* **ASSIGNMENT**
Please print out the entries below unchanged and skip the images.

(Stored data entries)
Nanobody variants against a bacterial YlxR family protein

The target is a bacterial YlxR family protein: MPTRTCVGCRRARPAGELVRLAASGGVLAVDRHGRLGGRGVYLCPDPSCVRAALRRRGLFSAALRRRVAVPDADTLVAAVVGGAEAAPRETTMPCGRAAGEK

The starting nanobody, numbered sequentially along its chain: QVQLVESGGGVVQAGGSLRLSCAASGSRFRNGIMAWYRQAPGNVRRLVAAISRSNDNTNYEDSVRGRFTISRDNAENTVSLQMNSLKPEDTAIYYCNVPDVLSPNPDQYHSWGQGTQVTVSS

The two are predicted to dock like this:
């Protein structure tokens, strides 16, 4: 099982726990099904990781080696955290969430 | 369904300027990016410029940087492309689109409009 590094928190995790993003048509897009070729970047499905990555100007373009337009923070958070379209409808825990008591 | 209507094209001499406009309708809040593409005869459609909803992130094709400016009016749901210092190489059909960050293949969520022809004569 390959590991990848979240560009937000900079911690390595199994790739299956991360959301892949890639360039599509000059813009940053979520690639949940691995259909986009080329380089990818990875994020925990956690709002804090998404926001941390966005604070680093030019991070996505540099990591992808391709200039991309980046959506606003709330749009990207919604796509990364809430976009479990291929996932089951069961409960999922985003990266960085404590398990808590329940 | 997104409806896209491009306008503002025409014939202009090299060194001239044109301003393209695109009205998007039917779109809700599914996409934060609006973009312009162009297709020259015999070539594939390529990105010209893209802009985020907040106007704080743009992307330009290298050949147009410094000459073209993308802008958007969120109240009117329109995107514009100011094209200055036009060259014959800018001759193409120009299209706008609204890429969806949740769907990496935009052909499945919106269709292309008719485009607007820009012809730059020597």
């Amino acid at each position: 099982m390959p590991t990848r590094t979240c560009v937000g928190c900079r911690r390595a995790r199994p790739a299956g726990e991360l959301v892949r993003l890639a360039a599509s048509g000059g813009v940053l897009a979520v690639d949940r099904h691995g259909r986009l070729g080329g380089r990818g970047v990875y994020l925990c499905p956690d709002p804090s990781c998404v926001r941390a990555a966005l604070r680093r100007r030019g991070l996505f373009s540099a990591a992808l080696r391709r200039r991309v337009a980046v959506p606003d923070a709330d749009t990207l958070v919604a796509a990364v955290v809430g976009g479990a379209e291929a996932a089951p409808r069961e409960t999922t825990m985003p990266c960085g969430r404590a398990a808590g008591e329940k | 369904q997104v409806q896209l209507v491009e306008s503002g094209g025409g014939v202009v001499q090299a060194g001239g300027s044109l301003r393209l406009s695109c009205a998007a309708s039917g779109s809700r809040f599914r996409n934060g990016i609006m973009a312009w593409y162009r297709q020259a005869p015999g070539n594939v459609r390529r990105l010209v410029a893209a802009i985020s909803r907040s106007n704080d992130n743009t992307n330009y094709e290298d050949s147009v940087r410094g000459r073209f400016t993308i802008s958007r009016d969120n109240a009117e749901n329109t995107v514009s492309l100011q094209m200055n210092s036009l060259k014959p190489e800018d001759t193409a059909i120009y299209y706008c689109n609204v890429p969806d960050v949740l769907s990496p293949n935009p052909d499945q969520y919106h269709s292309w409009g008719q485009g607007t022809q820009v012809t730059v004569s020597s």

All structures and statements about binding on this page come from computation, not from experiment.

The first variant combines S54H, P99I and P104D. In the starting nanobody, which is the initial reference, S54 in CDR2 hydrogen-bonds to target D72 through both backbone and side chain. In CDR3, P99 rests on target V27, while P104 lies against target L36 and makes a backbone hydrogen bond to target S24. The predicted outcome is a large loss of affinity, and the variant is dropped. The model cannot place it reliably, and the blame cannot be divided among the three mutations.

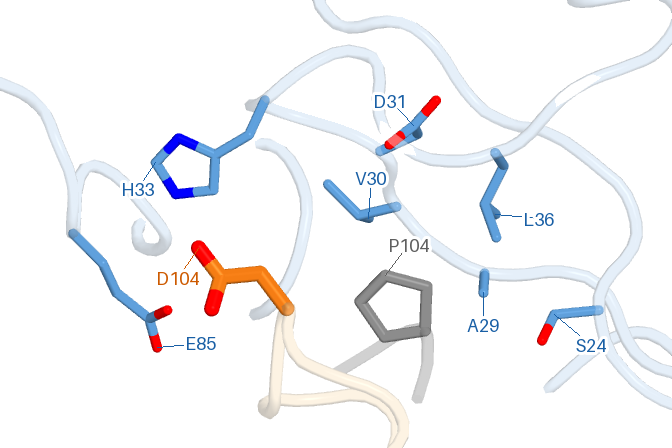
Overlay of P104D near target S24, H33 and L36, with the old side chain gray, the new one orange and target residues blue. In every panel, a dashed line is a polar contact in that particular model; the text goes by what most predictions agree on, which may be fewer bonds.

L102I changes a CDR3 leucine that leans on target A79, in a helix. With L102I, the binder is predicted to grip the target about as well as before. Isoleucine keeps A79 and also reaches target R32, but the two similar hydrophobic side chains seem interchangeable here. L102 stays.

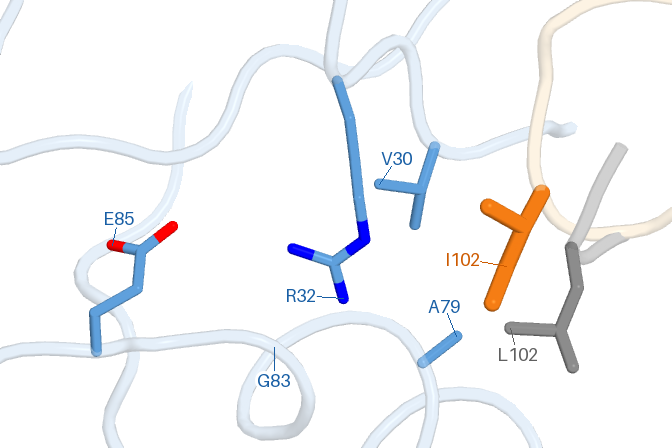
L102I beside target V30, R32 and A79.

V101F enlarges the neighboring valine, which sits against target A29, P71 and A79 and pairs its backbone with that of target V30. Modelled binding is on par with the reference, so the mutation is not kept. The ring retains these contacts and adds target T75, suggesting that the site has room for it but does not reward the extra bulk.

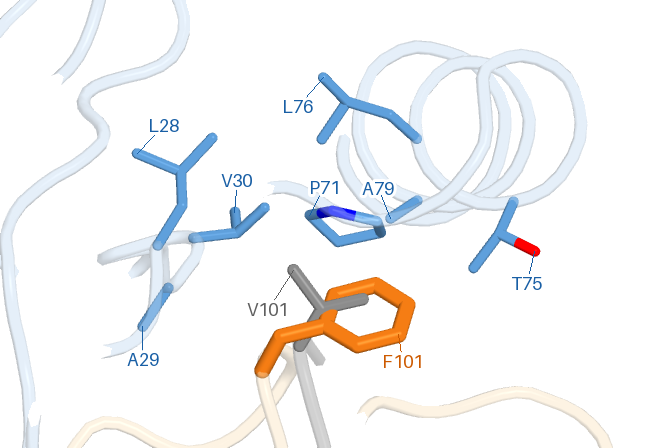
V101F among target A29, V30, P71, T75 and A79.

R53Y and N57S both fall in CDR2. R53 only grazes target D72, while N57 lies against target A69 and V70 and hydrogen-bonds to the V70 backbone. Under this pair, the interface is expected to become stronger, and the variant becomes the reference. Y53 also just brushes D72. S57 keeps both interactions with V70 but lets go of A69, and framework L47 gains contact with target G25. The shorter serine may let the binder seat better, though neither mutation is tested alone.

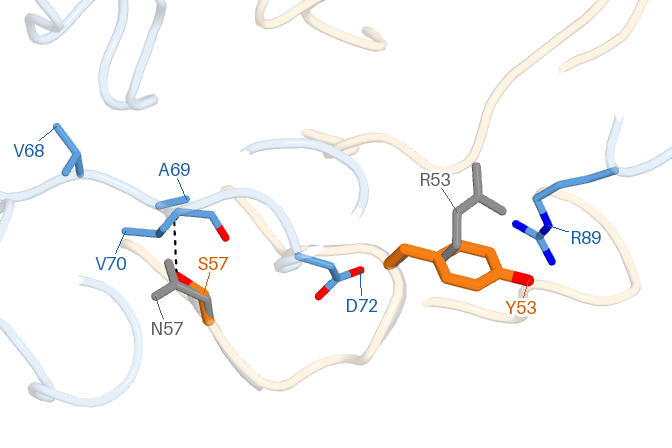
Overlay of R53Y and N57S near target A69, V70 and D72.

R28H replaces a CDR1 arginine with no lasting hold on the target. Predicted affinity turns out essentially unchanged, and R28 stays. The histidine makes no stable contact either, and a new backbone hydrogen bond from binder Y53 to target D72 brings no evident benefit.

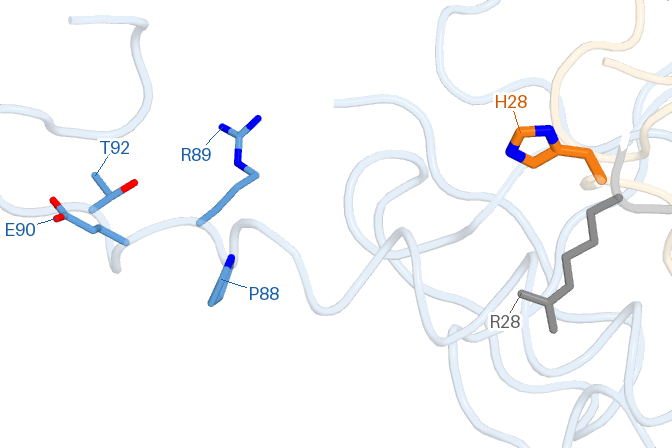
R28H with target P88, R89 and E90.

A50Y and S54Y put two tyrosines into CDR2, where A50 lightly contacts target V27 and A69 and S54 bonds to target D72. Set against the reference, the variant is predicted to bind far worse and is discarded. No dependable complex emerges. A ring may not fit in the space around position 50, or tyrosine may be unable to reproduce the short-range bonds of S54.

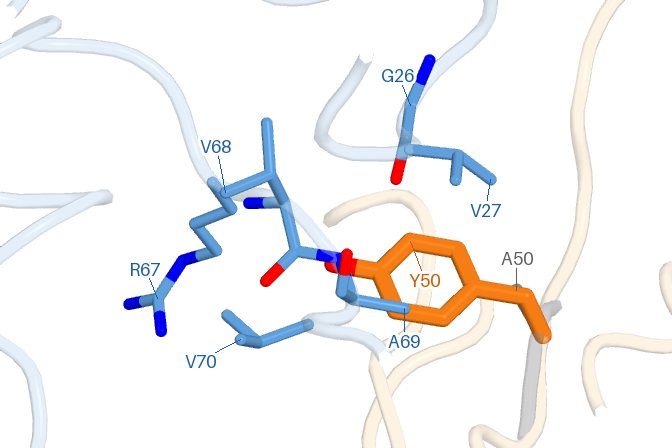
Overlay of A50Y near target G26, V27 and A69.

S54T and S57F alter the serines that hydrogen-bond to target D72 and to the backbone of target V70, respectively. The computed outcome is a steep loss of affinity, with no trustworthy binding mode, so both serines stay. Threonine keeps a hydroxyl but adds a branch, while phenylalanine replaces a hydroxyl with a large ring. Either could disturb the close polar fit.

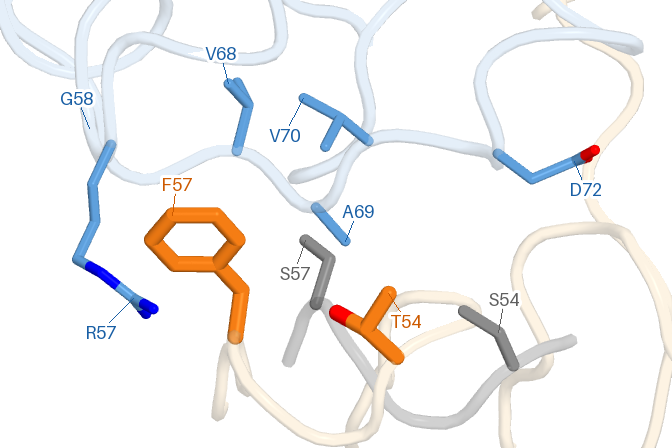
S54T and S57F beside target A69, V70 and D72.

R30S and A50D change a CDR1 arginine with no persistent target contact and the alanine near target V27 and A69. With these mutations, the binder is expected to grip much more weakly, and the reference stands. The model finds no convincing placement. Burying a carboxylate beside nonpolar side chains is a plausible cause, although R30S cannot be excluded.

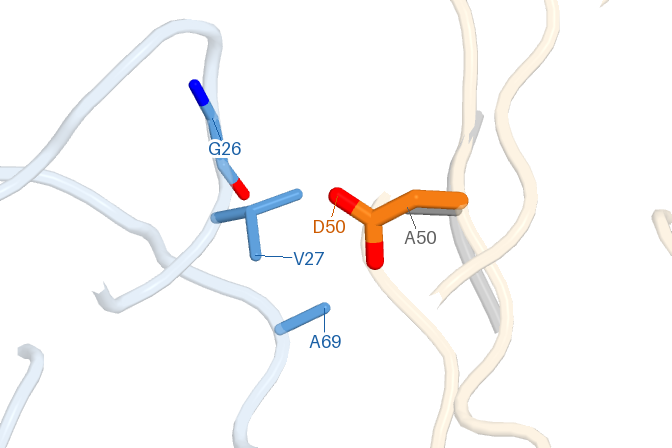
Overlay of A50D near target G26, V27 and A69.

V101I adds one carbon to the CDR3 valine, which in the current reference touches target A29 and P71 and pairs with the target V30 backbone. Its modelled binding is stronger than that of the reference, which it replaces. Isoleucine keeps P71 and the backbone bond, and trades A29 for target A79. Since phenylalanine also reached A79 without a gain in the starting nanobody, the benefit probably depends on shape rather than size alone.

* **RESPONSE**
Nanobody variants against a bacterial YlxR family protein

The target is a bacterial YlxR family protein: MPTRTCVGCRRARPAGELVRLAASGGVLAVDRHGRLGGRGVYLCPDPSCVRAALRRRGLFSAALRRRVAVPDADTLVAAVVGGAEAAPRETTMPCGRAAGEK

The starting nanobody, numbered sequentially along its chain: QVQLVESGGGVVQAGGSLRLSCAASGSRFRNGIMAWYRQAPGNVRRLVAAISRSNDNTNYEDSVRGRFTISRDNAENTVSLQMNSLKPEDTAIYYCNVPDVLSPNPDQYHSWGQGTQVTVSS

The two are predicted to dock like this:
């Protein structure tokens, strides 16, 4: 099982726990099904990781080696955290969430 | 369904300027990016410029940087492309689109409009 590094928190995790993003048509897009070729970047499905990555100007373009337009923070958070379209409808825990008591 | 209507094209001499406009309708809040593409005869459609909803992130094709400016009016749901210092190489059909960050293949969520022809004569 390959590991990848979240560009937000900079911690390595199994790739299956991360959301892949890639360039599509000059813009940053979520690639949940691995259909986009080329380089990818990875994020925990956690709002804090998404926001941390966005604070680093030019991070996505540099990591992808391709200039991309980046959506606003709330749009990207919604796509990364809430976009479990291929996932089951069961409960999922985003990266960085404590398990808590329940 | 997104409806896209491009306008503002025409014939202009090299060194001239044109301003393209695109009205998007039917779109809700599914996409934060609006973009312009162009297709020259015999070539594939390529990105010209893209802009985020907040106007704080743009992307330009290298050949147009410094000459073209993308802008958007969120109240009117329109995107514009100011094209200055036009060259014959800018001759193409120009299209706008609204890429969806949740769907990496935009052909499945919106269709292309008719485009607007820009012809730059020597």
């Amino acid at each position: 099982m390959p590991t990848r590094t979240c560009v937000g928190c900079r911690r390595a995790r199994p790739a299956g726990e991360l959301v892949r993003l890639a360039a599509s048509g000059g813009v940053l897009a979520v690639d949940r099904h691995g259909r986009l070729g080329g380089r990818g970047v990875y994020l925990c499905p956690d709002p804090s990781c998404v926001r941390a990555a966005l604070r680093r100007r030019g991070l996505f373009s540099a990591a992808l080696r391709r200039r991309v337009a980046v959506p606003d923070a709330d749009t990207l958070v919604a796509a990364v955290v809430g976009g479990a379209e291929a996932a089951p409808r069961e409960t999922t825990m985003p990266c960085g969430r404590a398990a808590g008591e329940k | 369904q997104v409806q896209l209507v491009e306008s503002g094209g025409g014939v202009v001499q090299a060194g001239g300027s044109l301003r393209l406009s695109c009205a998007a309708s039917g779109s809700r809040f599914r996409n934060g990016i609006m973009a312009w593409y162009r297709q020259a005869p015999g070539n594939v459609r390529r990105l010209v410029a893209a802009i985020s909803r907040s106007n704080d992130n743009t992307n330009y094709e290298d050949s147009v940087r410094g000459r073209f400016t993308i802008s958007r009016d969120n109240a009117e749901n329109t995107v514009s492309l100011q094209m200055n210092s036009l060259k014959p190489e800018d001759t193409a059909i120009y299209y706008c689109n609204v890429p969806d960050v949740l769907s990496p293949n935009p052909d499945q969520y919106h269709s292309w409009g008719q485009g607007t022809q820009v012809t730059v004569s020597s």

All structures and statements about binding on this page come from computation, not from experiment.

The first variant combines S54H, P99I and P104D. In the starting nanobody, which is the initial reference, S54 in CDR2 hydrogen-bonds to target D72 through both backbone and side chain. In CDR3, P99 rests on target V27, while P104 lies against target L36 and makes a backbone hydrogen bond to target S24. The predicted outcome is a large loss of affinity, and the variant is dropped. The model cannot place it reliably, and the blame cannot be divided among the three mutations.

Overlay of P104D near target S24, H33 and L36, with the old side chain gray, the new one orange and target residues blue. In every panel, a dashed line is a polar contact in that particular model; the text goes by what most predictions agree on, which may be fewer bonds.

L102I changes a CDR3 leucine that leans on target A79, in a helix. With L102I, the binder is predicted to grip the target about as well as before. Isoleucine keeps A79 and also reaches target R32, but the two similar hydrophobic side chains seem interchangeable here. L102 stays.

L102I beside target V30, R32 and A79.

V101F enlarges the neighboring valine, which sits against target A29, P71 and A79 and pairs its backbone with that of target V30. Modelled binding is on par with the reference, so the mutation is not kept. The ring retains these contacts and adds target T75, suggesting that the site has room for it but does not reward the extra bulk.

V101F among target A29, V30, P71, T75 and A79.

R53Y and N57S both fall in CDR2. R53 only grazes target D72, while N57 lies against target A69 and V70 and hydrogen-bonds to the V70 backbone. Under this pair, the interface is expected to become stronger, and the variant becomes the reference. Y53 also just brushes D72. S57 keeps both interactions with V70 but lets go of A69, and framework L47 gains contact with target G25. The shorter serine may let the binder seat better, though neither mutation is tested alone.

Overlay of R53Y and N57S near target A69, V70 and D72.

R28H replaces a CDR1 arginine with no lasting hold on the target. Predicted affinity turns out essentially unchanged, and R28 stays. The histidine makes no stable contact either, and a new backbone hydrogen bond from binder Y53 to target D72 brings no evident benefit.

R28H with target P88, R89 and E90.

A50Y and S54Y put two tyrosines into CDR2, where A50 lightly contacts target V27 and A69 and S54 bonds to target D72. Set against the reference, the variant is predicted to bind far worse and is discarded. No dependable complex emerges. A ring may not fit in the space around position 50, or tyrosine may be unable to reproduce the short-range bonds of S54.

Overlay of A50Y near target G26, V27 and A69.

S54T and S57F alter the serines that hydrogen-bond to target D72 and to the backbone of target V70, respectively. The computed outcome is a steep loss of affinity, with no trustworthy binding mode, so both serines stay. Threonine keeps a hydroxyl but adds a branch, while phenylalanine replaces a hydroxyl with a large ring. Either could disturb the close polar fit.

S54T and S57F beside target A69, V70 and D72.

R30S and A50D change a CDR1 arginine with no persistent target contact and the alanine near target V27 and A69. With these mutations, the binder is expected to grip much more weakly, and the reference stands. The model finds no convincing placement. Burying a carboxylate beside nonpolar side chains is a plausible cause, although R30S cannot be excluded.

Overlay of A50D near target G26, V27 and A69.

V101I adds one carbon to the CDR3 valine, which in the current reference touches target A29 and P71 and pairs with the target V30 backbone. Its modelled binding is stronger than that of the reference, which it replaces. Isoleucine keeps P71 and the backbone bond, and trades A29 for target A79. Since phenylalanine also reached A79 without a gain in the starting nanobody, the benefit probably depends on shape rather than size alone.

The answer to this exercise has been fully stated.